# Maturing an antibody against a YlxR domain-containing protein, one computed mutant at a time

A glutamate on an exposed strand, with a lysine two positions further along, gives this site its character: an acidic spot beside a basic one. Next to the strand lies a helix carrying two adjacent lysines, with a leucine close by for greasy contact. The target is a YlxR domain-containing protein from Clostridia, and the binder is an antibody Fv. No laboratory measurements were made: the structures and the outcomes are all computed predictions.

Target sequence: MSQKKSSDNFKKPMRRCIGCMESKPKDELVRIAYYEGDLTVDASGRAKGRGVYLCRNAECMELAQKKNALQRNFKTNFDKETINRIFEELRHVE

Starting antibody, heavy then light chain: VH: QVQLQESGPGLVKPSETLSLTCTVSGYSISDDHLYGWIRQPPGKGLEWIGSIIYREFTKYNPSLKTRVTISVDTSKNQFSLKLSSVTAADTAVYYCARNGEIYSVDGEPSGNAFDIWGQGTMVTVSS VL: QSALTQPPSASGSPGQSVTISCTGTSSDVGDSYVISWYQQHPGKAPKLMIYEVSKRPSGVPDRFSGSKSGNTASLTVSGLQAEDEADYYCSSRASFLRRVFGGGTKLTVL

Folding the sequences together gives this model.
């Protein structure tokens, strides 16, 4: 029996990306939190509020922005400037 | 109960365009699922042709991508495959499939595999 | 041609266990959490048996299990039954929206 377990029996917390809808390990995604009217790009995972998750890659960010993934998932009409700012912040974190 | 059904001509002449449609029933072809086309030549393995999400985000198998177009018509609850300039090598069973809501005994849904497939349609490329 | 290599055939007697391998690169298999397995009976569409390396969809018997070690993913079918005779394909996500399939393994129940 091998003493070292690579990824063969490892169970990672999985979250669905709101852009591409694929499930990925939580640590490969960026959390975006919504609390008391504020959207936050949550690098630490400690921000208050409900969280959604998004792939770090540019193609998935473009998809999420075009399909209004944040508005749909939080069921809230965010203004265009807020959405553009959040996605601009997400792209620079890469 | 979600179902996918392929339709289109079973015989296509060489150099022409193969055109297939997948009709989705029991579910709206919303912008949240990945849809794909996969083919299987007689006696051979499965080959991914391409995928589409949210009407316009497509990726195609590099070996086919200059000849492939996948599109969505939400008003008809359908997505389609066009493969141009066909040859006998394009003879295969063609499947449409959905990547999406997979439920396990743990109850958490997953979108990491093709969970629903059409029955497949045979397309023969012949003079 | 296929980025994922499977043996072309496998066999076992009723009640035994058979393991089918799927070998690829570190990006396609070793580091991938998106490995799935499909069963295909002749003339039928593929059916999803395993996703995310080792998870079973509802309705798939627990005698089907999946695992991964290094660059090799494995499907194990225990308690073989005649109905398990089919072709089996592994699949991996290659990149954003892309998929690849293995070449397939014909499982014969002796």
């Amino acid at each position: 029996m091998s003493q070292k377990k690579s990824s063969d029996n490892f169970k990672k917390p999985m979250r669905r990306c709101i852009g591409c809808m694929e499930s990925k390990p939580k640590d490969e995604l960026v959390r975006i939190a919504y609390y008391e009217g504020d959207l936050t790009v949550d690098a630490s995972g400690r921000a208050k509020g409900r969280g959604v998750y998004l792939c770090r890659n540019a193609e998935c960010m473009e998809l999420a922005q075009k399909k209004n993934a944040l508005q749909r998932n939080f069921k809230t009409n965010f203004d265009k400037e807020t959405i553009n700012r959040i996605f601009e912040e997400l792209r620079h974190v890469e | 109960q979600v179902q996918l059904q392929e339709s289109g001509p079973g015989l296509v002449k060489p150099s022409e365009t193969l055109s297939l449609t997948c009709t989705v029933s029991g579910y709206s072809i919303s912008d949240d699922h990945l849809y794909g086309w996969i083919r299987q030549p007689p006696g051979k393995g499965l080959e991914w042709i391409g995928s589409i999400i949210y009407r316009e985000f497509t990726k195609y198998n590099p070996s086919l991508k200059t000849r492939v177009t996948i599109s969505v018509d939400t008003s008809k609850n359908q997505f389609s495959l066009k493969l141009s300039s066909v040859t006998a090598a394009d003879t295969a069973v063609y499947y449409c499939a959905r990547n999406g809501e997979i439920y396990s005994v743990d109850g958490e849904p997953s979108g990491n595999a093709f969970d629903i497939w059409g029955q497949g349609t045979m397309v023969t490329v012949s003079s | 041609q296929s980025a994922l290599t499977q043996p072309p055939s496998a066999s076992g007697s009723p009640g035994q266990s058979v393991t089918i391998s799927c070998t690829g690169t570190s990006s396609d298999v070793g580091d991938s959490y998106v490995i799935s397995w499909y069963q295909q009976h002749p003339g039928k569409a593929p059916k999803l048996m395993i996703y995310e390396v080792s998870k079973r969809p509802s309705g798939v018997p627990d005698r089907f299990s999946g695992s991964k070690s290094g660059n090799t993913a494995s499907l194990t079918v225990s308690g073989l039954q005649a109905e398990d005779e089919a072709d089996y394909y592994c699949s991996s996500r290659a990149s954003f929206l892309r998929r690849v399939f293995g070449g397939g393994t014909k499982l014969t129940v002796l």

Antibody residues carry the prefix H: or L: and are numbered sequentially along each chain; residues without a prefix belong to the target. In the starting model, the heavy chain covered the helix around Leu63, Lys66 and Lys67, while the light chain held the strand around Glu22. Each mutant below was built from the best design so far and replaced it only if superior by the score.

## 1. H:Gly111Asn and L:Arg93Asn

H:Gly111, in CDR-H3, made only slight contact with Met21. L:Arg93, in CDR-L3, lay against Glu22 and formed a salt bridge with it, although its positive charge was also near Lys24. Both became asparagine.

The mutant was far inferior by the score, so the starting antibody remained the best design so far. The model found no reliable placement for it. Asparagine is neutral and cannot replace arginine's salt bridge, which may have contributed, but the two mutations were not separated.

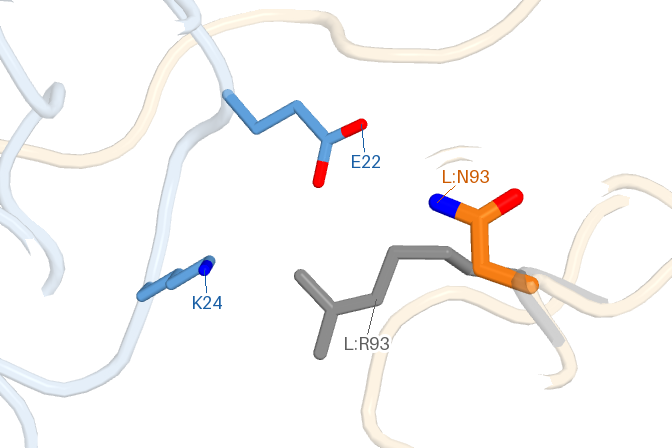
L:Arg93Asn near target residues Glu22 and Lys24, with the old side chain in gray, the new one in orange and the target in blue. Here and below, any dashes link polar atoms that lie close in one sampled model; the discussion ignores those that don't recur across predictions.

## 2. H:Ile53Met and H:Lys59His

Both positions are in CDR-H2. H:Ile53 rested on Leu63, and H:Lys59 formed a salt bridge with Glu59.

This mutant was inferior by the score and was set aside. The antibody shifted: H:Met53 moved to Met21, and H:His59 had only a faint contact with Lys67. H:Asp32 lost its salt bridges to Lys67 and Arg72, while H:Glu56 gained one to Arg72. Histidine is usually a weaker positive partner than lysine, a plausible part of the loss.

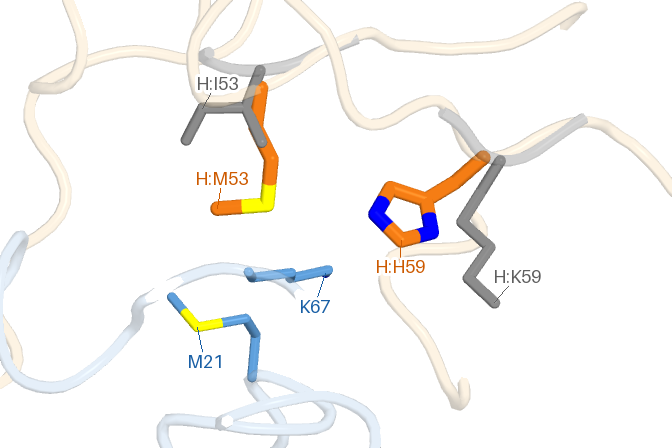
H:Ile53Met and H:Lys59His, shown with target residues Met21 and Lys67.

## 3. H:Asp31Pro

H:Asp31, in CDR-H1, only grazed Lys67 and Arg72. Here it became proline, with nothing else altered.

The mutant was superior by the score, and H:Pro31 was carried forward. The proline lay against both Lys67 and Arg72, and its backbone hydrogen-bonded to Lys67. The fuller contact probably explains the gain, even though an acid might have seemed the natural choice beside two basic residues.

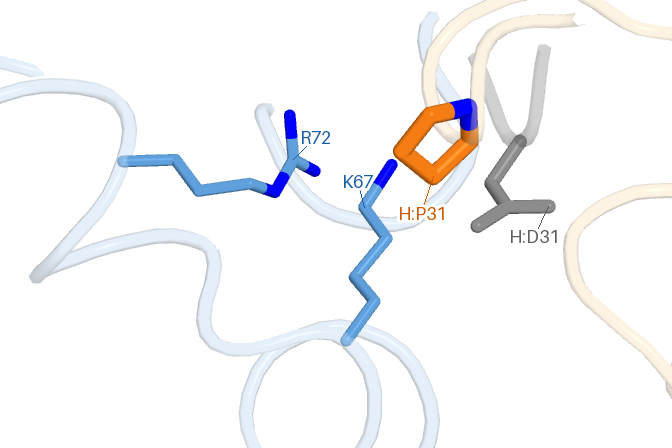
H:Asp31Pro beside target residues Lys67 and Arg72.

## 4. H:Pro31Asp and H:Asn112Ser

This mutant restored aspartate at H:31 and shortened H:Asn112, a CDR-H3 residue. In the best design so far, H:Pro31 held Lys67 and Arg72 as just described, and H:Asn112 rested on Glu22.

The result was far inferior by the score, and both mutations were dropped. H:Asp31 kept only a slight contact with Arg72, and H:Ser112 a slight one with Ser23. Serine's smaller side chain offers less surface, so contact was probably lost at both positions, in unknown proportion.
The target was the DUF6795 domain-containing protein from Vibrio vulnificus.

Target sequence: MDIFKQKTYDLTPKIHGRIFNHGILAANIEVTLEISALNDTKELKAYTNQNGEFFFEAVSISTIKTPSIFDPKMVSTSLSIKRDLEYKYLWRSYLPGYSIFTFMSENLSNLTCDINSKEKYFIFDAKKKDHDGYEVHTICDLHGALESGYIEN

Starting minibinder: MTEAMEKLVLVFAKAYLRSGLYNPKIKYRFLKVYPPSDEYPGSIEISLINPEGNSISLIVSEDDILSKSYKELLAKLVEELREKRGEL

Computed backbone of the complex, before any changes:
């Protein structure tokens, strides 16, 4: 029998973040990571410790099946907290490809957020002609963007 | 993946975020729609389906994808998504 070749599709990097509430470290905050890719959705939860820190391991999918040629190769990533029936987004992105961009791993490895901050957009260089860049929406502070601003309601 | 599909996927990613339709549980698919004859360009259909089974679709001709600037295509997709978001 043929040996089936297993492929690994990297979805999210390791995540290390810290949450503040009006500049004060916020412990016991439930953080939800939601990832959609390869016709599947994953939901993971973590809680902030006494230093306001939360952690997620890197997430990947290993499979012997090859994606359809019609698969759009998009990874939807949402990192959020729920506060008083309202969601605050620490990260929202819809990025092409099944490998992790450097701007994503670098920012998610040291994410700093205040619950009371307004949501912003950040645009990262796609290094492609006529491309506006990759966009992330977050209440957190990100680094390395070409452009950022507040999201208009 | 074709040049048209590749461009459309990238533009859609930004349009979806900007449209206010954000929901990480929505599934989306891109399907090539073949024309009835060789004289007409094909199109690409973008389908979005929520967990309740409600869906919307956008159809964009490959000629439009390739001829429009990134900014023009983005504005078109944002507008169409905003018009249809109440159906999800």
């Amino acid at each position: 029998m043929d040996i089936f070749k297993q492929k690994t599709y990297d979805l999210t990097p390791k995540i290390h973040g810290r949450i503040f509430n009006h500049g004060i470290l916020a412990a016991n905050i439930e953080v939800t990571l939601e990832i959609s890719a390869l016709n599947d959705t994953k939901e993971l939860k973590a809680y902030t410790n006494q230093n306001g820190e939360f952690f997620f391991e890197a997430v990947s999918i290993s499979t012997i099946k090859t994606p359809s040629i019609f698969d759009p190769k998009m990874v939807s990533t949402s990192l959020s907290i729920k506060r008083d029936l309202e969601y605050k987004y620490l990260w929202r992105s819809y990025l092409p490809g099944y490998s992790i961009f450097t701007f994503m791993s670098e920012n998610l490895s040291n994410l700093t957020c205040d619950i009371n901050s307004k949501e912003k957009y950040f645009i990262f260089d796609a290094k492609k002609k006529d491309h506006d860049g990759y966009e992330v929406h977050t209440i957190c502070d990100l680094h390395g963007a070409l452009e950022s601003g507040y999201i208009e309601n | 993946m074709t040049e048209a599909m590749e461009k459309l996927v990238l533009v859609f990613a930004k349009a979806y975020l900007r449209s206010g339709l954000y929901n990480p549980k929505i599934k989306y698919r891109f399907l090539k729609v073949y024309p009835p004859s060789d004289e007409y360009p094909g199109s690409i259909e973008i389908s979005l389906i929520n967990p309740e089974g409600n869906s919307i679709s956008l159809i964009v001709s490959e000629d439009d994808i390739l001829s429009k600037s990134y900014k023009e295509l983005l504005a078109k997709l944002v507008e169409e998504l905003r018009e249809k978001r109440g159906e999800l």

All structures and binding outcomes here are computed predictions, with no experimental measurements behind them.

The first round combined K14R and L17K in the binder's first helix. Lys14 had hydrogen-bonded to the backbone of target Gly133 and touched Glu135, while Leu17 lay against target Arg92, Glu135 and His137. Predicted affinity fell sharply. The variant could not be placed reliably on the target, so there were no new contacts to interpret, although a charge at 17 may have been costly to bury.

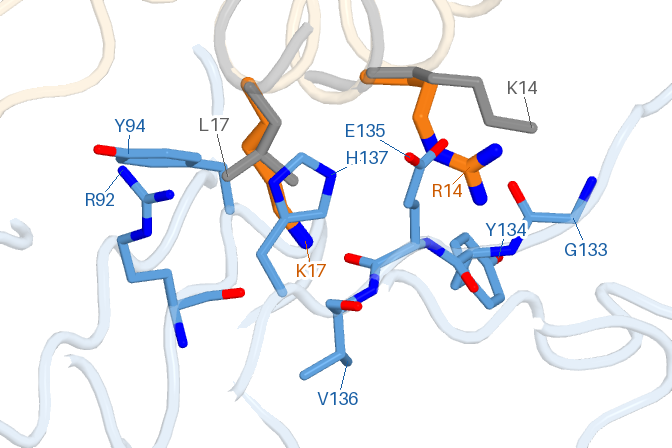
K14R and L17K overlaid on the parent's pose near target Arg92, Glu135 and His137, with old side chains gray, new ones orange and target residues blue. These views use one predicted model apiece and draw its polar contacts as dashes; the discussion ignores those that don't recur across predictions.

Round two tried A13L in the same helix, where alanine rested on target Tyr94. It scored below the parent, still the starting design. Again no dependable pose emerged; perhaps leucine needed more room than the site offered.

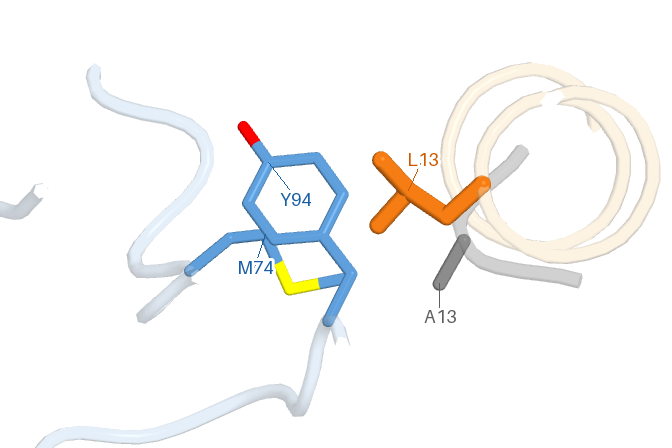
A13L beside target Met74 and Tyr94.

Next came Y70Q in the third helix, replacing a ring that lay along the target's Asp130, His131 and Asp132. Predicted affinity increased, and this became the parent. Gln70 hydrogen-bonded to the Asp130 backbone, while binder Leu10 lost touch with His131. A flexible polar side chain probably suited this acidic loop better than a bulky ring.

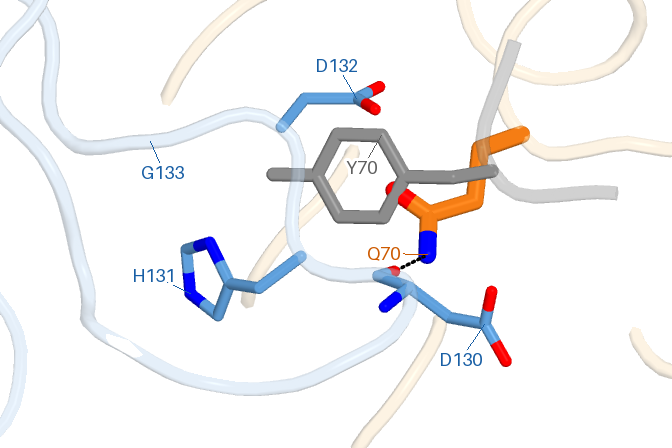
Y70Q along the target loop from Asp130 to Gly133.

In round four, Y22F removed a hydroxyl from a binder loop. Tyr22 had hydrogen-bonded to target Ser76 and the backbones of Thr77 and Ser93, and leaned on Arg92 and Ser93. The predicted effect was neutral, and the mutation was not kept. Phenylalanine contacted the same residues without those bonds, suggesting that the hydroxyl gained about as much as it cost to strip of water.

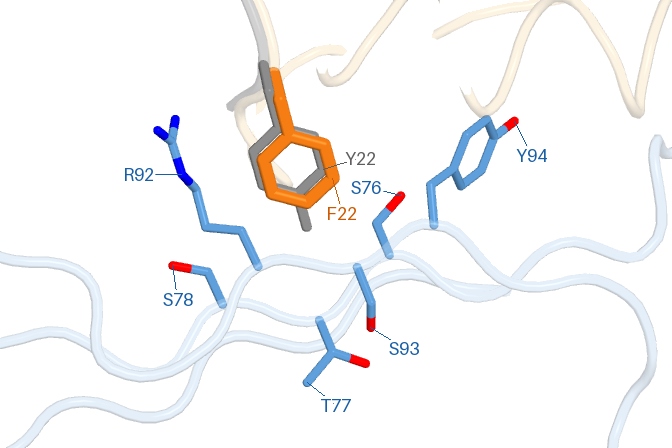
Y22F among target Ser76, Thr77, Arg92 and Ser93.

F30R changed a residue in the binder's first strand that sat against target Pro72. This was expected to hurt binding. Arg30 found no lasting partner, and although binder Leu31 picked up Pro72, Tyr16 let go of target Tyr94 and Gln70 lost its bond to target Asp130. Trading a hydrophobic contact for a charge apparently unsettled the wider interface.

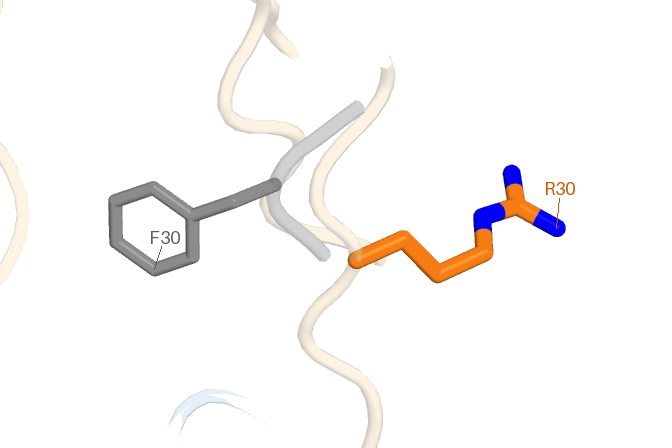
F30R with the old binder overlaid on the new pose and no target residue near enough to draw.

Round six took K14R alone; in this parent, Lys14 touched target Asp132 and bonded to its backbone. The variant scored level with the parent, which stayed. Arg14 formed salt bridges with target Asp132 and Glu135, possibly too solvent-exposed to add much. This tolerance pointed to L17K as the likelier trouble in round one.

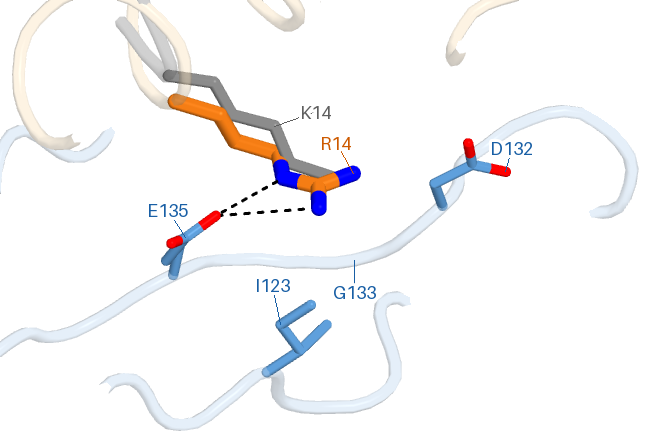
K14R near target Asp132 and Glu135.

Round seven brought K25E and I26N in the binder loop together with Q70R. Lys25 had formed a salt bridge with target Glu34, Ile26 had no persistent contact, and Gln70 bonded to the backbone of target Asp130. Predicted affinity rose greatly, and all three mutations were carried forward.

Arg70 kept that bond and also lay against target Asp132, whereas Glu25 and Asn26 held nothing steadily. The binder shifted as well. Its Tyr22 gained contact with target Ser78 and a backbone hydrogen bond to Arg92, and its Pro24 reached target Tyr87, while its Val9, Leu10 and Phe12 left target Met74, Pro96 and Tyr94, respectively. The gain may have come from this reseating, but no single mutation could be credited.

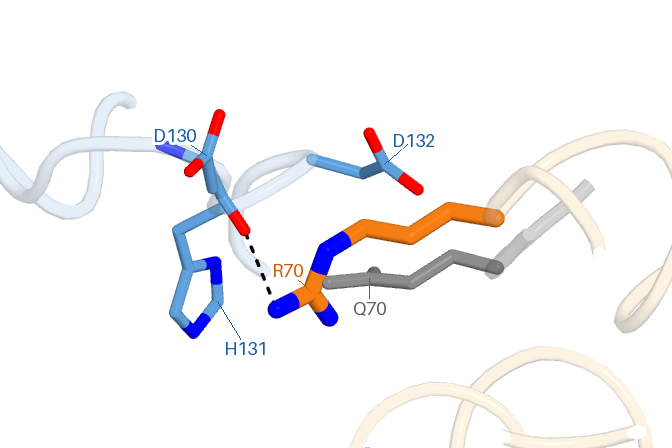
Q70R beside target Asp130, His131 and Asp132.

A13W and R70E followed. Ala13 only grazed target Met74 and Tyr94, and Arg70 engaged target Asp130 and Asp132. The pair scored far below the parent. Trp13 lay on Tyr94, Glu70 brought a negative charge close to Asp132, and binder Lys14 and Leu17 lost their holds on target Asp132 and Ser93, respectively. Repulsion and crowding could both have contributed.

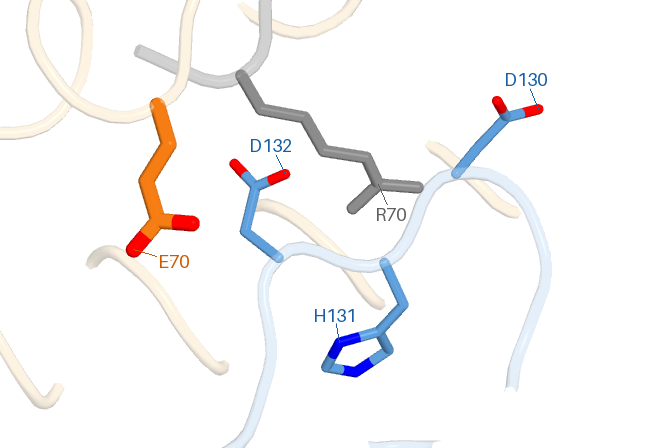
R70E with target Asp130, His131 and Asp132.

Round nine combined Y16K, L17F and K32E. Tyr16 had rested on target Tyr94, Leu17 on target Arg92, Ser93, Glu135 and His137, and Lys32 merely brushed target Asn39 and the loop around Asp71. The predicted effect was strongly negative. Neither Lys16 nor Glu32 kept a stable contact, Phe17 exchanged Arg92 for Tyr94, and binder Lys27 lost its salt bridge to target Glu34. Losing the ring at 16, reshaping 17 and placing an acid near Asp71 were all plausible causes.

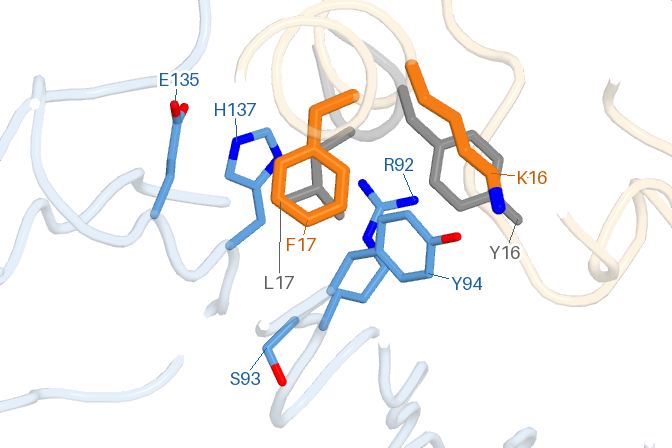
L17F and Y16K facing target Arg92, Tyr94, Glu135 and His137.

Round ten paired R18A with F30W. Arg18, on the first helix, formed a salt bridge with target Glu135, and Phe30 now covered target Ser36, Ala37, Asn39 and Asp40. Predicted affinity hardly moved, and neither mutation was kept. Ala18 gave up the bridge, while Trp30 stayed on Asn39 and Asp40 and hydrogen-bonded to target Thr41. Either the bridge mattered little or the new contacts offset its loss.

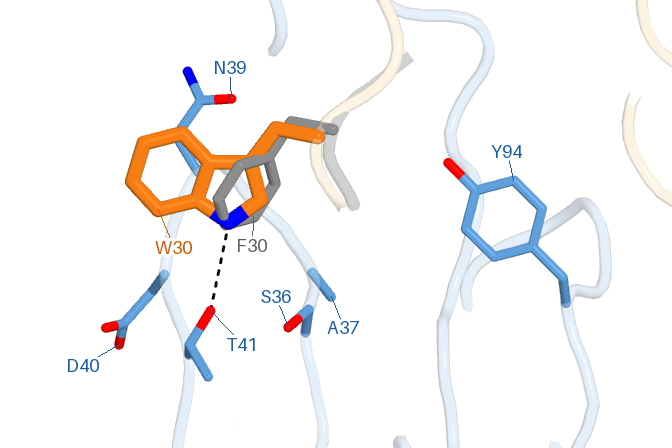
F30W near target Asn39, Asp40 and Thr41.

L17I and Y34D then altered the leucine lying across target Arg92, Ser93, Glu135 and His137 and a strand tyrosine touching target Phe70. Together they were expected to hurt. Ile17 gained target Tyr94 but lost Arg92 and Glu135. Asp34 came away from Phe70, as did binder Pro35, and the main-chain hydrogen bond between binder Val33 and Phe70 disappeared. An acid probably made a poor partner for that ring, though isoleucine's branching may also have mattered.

──────────────────────────────

▸ Exercise: The line holding "Arg70 kept that" starts the copy and the line holding "Q70R beside target Asp130, His131 and Asp132." ends it. Repeat those two lines above and all between them exactly, leaving out pictures.

▸ Written reply:
Arg70 kept that bond and also lay against target Asp132, whereas Glu25 and Asn26 held nothing steadily. The binder shifted as well. Its Tyr22 gained contact with target Ser78 and a backbone hydrogen bond to Arg92, and its Pro24 reached target Tyr87, while its Val9, Leu10 and Phe12 left target Met74, Pro96 and Tyr94, respectively. The gain may have come from this reseating, but no single mutation could be credited.

Q70R beside target Asp130, His131 and Asp132.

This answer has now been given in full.